Generasi muda merupakan pilar penting dalam perkembangan dan kemajuan sebuah bangsa. Mereka dianggap sebagai agen perubahan yang memiliki potensi untuk membawa inovasi dan pembaruan. Namun, di sisi lain, fenomena golput (golongan putih) atau abstain dalam pemilihan umum sering kali melibatkan generasi muda. Golput menjadi sebuah isu yang serius karena mengindikasikan adanya ketidakpercayaan atau apatisme politik di kalangan masyarakat, khususnya generasi muda.
Sikap Apatisme
Banyak kalangan generasi muda yang memilih untuk golput karena merasa tidak ada calon yang mewakili aspirasi mereka atau karena ketidakpercayaan terhadap sistem politik yang ada. Sikap apatisme ini bisa menjadi ancaman bagi demokrasi karena partisipasi politik yang rendah dapat mengurangi legitimasi dari sistem demokrasi itu sendiri.
Sikap tidak percaya pada system politik didapatkan oleh mereka dari hasil diskusi dan hasil terpaan media. Banyak diantara mereka yang masih illiterate , yang pada akhirnya termakan isu hoaks dan ajakan untuk apatis terhadap kondisi negara. Generasi muda banyak dialihkan pada isu-isu yang bersifat entertain dan dilupakan pada hal-hal serius seperti misalnya terkait dengan politik.
Politik sebenarnya bukan momok yang harus dihindari, namun banyaknya hidangan berita yang menayangkan kriminalisasi dan kasus hukum yang khas bau politik menjadikan isu politik berubah menyeramkan. Sebagai contoh adalah penangkapan anggota masyarakat yang dianggap menyalahgunakan Teknologi Informasi dan Komunikasi (TIK), hanya karena postingan di media social mereka dianggap mencemarkan nama baik seseorang. Hal ini menyebakan anak muda, kembali malu-malu untuk bersuara karena takut masuk bui.
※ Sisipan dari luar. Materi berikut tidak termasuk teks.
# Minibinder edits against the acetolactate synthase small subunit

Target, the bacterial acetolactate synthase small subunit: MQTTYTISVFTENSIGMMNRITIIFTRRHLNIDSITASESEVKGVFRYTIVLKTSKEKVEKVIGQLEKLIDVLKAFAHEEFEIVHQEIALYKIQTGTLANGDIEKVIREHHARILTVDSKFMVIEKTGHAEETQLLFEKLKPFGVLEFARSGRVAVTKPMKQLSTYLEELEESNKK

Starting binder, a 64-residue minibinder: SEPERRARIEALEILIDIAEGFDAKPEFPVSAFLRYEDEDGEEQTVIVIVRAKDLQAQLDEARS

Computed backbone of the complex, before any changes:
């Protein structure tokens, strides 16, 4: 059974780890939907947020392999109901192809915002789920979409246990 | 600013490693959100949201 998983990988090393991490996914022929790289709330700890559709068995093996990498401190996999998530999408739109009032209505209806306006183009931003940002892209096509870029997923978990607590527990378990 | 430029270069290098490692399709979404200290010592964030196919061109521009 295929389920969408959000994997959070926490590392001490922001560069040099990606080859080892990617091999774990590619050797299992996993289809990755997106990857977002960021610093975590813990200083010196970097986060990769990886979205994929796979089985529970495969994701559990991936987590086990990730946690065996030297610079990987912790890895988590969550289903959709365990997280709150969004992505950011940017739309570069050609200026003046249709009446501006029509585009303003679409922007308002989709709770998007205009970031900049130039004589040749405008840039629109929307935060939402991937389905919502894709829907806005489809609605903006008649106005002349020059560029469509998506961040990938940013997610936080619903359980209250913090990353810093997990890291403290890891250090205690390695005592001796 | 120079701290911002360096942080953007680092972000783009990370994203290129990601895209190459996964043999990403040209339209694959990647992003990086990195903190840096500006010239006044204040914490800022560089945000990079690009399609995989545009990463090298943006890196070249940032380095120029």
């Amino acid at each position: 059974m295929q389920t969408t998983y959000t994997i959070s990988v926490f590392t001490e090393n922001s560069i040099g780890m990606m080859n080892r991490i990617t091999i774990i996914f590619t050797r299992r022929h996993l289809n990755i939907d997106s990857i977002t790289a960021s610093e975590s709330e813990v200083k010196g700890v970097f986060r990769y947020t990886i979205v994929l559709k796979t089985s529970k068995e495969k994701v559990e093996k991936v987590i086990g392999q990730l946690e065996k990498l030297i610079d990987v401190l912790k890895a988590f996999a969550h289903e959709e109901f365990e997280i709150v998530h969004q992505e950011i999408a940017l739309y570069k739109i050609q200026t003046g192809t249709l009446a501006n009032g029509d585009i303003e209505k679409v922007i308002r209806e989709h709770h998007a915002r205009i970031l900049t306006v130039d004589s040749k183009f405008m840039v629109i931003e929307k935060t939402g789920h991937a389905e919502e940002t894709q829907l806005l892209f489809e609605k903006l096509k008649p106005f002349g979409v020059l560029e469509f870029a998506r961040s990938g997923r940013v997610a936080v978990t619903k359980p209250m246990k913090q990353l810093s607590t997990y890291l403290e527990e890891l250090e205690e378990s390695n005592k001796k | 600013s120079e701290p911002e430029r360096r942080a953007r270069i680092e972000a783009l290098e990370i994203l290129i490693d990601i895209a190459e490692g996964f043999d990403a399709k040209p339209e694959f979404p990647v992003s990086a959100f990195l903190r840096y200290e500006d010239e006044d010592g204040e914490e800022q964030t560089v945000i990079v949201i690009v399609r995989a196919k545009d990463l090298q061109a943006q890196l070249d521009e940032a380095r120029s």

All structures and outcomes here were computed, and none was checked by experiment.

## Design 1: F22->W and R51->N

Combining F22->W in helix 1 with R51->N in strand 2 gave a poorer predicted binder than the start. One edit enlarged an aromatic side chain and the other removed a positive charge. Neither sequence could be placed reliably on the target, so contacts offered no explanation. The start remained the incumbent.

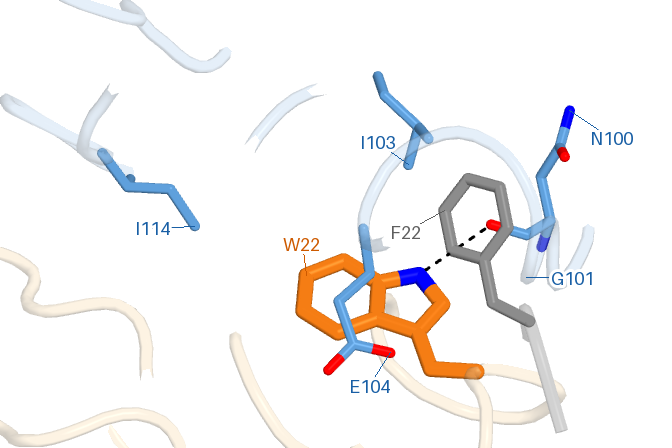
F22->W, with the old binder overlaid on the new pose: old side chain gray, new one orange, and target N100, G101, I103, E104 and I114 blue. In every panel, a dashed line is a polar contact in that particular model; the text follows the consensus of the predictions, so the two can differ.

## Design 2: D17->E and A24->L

Selain itu, banyaknya kasus korupsi oleh pejabat public maupun tokoh politik yang diberitakan media juga menyebabkan anak muda semakin tidak percaya dengan figure legislative. Mereka menganggap bahwa kekuasaan yang dilanggengkan melalui Pemilu hanya akan menciptakan manusia manusia yang lupa diri dan tamak pada kekayaan negara.
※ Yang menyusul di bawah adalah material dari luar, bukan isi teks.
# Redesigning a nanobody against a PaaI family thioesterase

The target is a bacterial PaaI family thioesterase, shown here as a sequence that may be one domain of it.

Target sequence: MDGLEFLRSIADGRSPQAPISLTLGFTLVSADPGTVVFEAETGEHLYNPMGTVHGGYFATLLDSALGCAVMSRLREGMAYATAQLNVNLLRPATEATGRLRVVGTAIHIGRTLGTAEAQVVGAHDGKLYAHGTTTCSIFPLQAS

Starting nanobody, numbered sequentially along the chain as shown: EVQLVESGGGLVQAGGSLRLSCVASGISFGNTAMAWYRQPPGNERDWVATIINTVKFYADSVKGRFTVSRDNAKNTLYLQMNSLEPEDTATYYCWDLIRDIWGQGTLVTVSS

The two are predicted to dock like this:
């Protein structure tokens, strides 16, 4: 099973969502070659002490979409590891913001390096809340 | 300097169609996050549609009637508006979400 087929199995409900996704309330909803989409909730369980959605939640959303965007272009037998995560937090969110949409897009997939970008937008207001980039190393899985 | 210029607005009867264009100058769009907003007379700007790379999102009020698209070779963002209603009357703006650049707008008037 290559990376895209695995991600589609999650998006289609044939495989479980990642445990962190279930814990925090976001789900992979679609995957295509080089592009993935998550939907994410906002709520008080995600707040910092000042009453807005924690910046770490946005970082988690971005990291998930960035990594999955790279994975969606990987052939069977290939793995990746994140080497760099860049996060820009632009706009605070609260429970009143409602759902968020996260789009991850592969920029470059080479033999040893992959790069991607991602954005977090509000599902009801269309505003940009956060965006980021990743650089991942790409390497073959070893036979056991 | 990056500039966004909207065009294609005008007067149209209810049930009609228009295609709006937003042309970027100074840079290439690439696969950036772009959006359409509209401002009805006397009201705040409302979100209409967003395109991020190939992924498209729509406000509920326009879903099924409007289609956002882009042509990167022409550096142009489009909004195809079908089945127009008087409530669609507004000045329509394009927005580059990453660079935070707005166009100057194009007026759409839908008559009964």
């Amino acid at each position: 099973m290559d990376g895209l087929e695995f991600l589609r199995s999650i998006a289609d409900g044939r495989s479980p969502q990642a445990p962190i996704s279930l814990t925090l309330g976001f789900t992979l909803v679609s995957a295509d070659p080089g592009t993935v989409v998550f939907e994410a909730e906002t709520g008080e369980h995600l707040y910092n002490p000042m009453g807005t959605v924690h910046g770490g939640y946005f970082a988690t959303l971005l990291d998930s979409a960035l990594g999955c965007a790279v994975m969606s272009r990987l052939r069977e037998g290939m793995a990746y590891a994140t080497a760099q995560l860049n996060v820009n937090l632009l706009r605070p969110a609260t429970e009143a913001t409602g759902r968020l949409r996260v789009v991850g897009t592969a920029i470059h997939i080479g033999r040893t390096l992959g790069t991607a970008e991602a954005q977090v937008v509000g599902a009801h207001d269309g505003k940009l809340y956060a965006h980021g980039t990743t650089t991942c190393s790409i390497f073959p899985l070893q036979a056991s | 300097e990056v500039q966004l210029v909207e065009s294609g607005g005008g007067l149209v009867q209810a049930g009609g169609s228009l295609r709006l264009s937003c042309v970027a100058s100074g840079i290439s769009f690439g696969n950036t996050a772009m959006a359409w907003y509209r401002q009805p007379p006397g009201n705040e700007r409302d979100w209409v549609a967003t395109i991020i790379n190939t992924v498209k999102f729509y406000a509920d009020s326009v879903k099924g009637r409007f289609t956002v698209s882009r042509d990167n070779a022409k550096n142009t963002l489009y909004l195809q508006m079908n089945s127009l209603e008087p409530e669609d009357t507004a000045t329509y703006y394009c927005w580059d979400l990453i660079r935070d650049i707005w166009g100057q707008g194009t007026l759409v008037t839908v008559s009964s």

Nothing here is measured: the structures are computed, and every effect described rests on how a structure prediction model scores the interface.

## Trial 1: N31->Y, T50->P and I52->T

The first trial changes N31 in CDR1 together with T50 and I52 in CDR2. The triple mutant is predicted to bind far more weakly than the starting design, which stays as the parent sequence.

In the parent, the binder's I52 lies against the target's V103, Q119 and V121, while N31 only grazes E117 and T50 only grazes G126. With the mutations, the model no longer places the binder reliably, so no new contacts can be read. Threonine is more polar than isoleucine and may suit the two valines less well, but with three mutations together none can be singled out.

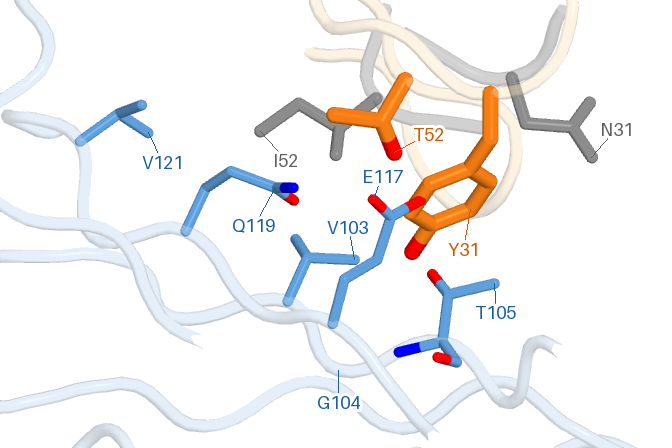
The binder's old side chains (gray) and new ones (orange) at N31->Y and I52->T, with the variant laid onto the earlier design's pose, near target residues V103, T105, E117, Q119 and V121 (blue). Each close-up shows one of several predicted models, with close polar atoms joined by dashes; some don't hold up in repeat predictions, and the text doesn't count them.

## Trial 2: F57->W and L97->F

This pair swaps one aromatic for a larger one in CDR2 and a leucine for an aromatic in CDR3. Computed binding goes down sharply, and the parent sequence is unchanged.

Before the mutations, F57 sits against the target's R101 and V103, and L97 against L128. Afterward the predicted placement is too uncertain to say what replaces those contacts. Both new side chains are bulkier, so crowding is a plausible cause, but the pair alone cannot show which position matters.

Kondisi diatas menjadi salah satu alarm dari beberapa pihak untuk segera mengambil tindakan prefentif maupun kuratif. Tindakan yang paling mungkin dilakukan adalah dengan preventif yaitu melakukan literasi digital sekaligus edukasi politik. Kedua hal ini harus sinergi, agar anak muda yang sudah melek media digital mau dan mampu berperan aktif pada dunia perpolitikan di Indonesia.
Pentingnya Edukasi Politik dan Literasi Digital
Untuk mengatasi fenomena golput di kalangan generasi muda, edukasi politik menjadi sangat penting. Pendidikan politik yang baik dapat membantu generasi muda untuk memahami pentingnya berpartisipasi dalam pemilihan umum dan bagaimana suara mereka dapat mempengaruhi arah kebijakan pemerintah.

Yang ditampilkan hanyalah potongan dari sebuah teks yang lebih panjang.